Segovia (10,000 Einw.; einst 80,000!) dessen Erbauer, der Sage nach, Herkules selbst war, und dessen reiche Minen und blühenden Gefilde im Alterthume berühmt gewesen, ist noch jetzt eine der malerischsten Städte Spaniens. Sie liegt auf einem schmalen und steilen Felsriff, der sich zwischen zwei tiefen Thälern hinzieht, in welchen die Flüsse Eresma und Arova strömen, welche sich unterhalb der Stadt vereinigen. Zur Zeit der arabischen Herrschaft war sie die Residenz eines Königs. Die reichen Minen sind längst verloren gegangen, die Kultur ist gewichen und die Gegend ist verwildert; aber in der wohlerhaltenen Trajanischen Wasserleitung und dem Alkazar (dem Pallaste der maurischen Könige) bewahrt Segovia noch Monumente seiner glänzendsten Zeiten.

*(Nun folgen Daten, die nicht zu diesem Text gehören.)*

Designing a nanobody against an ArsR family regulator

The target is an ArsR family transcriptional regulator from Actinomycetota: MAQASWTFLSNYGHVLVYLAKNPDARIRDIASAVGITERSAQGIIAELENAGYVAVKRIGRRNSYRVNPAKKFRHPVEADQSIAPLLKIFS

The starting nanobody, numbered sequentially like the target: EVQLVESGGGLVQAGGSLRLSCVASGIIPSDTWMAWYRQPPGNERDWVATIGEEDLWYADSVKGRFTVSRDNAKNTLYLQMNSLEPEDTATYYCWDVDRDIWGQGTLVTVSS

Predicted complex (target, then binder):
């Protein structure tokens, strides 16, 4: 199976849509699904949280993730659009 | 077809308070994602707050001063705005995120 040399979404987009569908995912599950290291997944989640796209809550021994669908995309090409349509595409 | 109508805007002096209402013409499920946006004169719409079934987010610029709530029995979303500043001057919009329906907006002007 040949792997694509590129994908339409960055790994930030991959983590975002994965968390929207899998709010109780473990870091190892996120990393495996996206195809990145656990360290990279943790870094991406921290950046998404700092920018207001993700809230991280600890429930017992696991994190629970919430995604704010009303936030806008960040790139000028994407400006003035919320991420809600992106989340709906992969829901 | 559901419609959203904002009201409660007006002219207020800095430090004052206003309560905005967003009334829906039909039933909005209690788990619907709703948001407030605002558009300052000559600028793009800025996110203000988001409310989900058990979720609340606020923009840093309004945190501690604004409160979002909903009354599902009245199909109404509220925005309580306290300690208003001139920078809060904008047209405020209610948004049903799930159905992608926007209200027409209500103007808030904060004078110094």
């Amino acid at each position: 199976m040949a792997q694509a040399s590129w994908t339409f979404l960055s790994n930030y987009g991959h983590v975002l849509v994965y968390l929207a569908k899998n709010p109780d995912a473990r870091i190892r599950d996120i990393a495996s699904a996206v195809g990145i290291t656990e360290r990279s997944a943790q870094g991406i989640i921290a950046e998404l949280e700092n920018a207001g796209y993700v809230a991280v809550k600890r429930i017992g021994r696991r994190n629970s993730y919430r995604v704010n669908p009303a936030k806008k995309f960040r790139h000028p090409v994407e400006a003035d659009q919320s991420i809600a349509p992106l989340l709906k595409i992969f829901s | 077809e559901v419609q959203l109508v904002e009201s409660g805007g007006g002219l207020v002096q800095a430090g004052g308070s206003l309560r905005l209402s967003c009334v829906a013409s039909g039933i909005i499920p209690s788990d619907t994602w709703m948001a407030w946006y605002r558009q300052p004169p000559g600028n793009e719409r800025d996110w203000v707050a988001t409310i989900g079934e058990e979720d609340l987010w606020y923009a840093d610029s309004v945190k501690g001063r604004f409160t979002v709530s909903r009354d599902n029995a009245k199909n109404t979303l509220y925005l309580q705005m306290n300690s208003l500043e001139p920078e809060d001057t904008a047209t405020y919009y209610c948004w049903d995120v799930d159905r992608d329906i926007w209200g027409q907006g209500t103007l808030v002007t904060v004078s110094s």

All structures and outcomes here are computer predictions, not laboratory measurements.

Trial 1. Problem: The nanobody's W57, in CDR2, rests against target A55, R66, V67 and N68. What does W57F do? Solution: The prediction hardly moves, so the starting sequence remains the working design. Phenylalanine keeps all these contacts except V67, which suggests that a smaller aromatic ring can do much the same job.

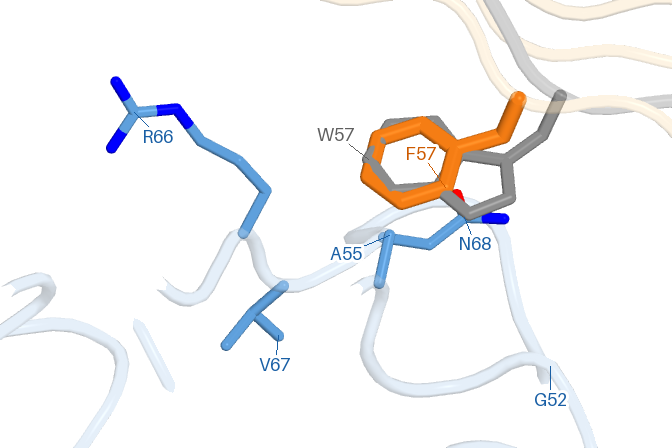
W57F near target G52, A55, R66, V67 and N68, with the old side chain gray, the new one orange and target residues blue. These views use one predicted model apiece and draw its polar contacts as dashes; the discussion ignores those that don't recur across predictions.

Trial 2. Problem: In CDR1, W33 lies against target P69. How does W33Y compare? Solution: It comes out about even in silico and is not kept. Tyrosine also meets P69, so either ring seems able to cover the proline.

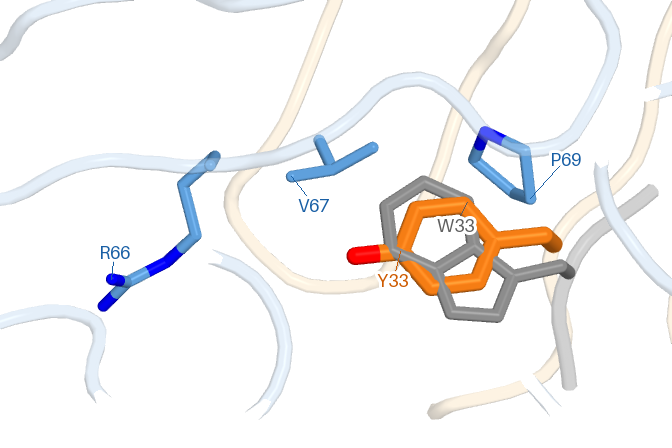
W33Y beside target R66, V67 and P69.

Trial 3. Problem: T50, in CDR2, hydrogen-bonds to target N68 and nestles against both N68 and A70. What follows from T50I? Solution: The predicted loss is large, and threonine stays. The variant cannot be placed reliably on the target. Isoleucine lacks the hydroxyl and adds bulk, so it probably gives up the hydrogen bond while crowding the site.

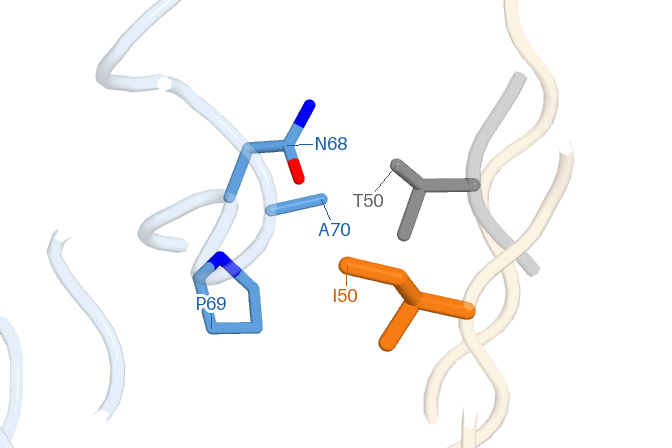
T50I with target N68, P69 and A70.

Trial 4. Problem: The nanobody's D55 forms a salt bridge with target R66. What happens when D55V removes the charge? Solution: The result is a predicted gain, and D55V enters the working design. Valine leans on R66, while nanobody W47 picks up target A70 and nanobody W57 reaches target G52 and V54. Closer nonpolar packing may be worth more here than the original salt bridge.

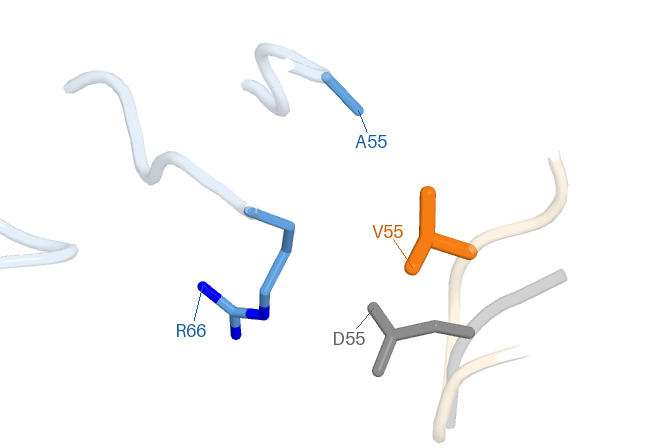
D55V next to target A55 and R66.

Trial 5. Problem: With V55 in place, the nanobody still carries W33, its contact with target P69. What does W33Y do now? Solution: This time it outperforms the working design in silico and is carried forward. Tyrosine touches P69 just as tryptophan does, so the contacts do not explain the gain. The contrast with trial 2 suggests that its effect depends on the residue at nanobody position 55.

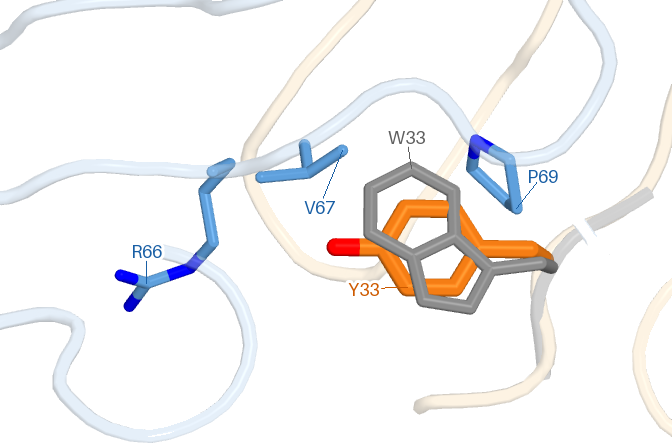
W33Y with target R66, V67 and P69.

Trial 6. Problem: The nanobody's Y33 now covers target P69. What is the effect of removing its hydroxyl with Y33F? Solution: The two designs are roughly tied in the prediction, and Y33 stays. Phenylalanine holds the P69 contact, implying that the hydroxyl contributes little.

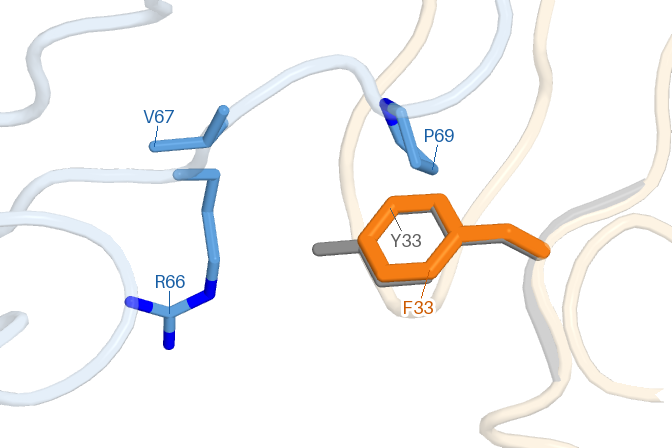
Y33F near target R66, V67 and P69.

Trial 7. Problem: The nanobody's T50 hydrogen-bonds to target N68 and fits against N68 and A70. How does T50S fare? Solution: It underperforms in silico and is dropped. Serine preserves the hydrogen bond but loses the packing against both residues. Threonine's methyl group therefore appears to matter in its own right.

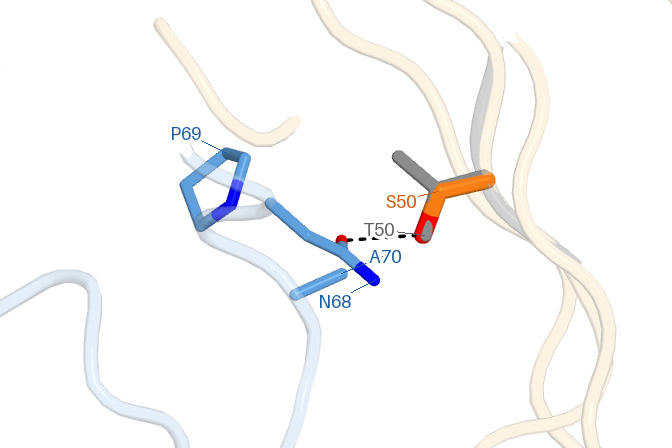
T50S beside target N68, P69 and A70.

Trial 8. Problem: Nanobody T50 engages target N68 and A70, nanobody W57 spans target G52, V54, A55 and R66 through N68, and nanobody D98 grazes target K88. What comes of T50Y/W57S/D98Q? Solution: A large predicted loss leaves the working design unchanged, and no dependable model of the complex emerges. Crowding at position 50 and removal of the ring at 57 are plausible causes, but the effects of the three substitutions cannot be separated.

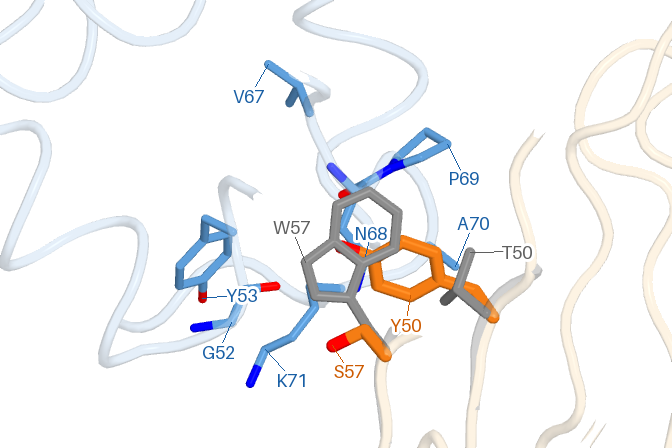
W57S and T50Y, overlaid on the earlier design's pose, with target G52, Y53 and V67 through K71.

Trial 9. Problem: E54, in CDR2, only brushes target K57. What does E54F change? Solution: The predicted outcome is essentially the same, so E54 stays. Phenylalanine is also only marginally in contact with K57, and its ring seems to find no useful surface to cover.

Der Aquaedukt beginnt in den Hügeln von Ildefonso, und führt das Wasser auf einer sehr beträchtlichen Länge über das Thal zur Mitte der Stadt. Anfänglich sind, wie sich von selbst versteht, seine Bogen niedrig. Langsam nehmen sie zu an Höhe; am Fuße der alten Stadtmauer thürmen sie 120 Fuß hoch sich auf. Dort sind zwei Reihen Bögen über einander gesprengt; ein vortrefflicher Gedanke des Baumeisters, um den Schein der Schwäche zu vermeiden. Am schönsten nimmt sich der Aquaedukt aus, wenn die Morgensonne strahlend durch die obern Bogen bricht, die Pfeiler der untern aber tief in Schatten sich hüllen, und gleichsam auf dem leichten Nebel nur zu ruhen scheinen, mit welchem der Fluß das Thal anfüllt. So betrachtet ist er einer Brücke ähnlich, die, über 3000 Fuß lang, die Stadt mit dem fernen Gebirge verbindet. Von der Stadt selbst sieht man blos die höchsten Kuppeln und die Glockenthürme, deren kupferne Dächer blendende Strahlen aussenden.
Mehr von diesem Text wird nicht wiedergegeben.